Noch deutlicher wurde die Finanzsenatorin in ihrer Kritik an den Demonstrierenden. Diese seien „maßlos in ihrem Gefühl, Opfer zu sein“. Wer angesichts einer gestaffelten Gehaltserhöhung – die kleinen Gehälter erhalten die volle Tarif-Aufstockung – von sozialer Spaltung spreche, habe „nichts verstanden“. Wer in Deutschland im öffentlichen Dienst arbeite und zudem verbeamtet sei, befinde sich in einer privilegierten Lage. Zu den unteren Besoldungsgruppen, die die volle Tariflohnerhöhung bekommen, gehörten 70 Prozent der PolizistInnen.

Bürgermeister Jens Böhrnsen (SPD) – „ich habe auch schon oft demonstriert“ – erinnerte daran, dass andere Bundesländer den Beamten zwar das Geld erhöhen würden, dabei anders als Bremen aber Personal im öffentlichen Dienst abbauen.

Die Stellenstreichungen der vergangenen Jahre in Bremen hätten aber bereits dazu geführt, dass gerade die jetzt protestierenden Berufsgruppen bereits an ihrem Limit arbeiten würden, sagte die Fraktionsvorsitzende der Linken, Kristina Vogt. Die sich verschärfende soziale Lage bedeute mehr Arbeit: „Polizisten und Lehrerinnen bekommen das ab.“ Eine Gehaltserhöhung sei daher auch ein Ausdruck der Wertschätzung ihrer Arbeit.
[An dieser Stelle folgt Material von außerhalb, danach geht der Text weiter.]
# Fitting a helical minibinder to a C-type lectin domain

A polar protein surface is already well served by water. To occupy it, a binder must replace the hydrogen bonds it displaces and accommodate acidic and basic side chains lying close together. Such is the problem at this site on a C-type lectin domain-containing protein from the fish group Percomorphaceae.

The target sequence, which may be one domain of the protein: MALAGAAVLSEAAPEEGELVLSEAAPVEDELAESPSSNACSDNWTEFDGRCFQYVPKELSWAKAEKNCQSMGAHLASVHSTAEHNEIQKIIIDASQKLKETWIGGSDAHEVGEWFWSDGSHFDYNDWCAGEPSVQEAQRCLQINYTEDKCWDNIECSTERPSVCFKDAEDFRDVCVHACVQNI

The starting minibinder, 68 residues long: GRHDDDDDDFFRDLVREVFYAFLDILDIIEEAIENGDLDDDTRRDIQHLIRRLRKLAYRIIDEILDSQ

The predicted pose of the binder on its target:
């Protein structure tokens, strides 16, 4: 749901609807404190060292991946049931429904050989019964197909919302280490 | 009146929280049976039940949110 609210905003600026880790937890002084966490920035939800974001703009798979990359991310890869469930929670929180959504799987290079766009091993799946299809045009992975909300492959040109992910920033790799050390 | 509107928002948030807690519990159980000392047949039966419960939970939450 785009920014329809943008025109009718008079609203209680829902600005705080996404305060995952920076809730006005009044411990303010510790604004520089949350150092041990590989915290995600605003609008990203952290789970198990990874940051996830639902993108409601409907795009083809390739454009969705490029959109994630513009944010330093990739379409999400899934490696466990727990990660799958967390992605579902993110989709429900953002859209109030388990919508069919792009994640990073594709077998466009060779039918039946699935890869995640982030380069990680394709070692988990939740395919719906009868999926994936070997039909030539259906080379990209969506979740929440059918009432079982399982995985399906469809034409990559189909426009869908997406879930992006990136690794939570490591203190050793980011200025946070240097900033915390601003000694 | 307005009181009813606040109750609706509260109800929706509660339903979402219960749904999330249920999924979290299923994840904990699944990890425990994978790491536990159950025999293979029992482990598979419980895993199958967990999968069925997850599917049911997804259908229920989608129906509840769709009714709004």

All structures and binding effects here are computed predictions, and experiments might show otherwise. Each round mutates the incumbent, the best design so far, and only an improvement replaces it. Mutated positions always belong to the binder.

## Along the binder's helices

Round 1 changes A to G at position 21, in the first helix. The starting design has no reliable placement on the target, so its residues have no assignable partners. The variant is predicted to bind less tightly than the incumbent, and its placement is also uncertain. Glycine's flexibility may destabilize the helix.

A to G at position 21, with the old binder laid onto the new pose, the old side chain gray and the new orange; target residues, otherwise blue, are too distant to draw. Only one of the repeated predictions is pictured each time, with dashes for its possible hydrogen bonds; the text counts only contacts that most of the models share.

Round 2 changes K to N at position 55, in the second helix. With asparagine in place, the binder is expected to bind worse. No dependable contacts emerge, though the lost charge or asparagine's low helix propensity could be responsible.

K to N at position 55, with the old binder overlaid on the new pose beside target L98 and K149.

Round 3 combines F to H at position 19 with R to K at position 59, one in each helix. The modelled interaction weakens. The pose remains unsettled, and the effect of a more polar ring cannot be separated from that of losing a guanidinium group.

In einem Antrag forderte die Linke daher den Senat dazu auf, den höheren Besoldungsgruppen der BeamtInnen dieselbe Tariferhöhung zuzugestehen wie den kleinen Beamten und den Angestellten. Die CDU stimmte diesem Antrag zu, SPD und Grüne lehnten ihn in einer namentlichen Abstimmung ab.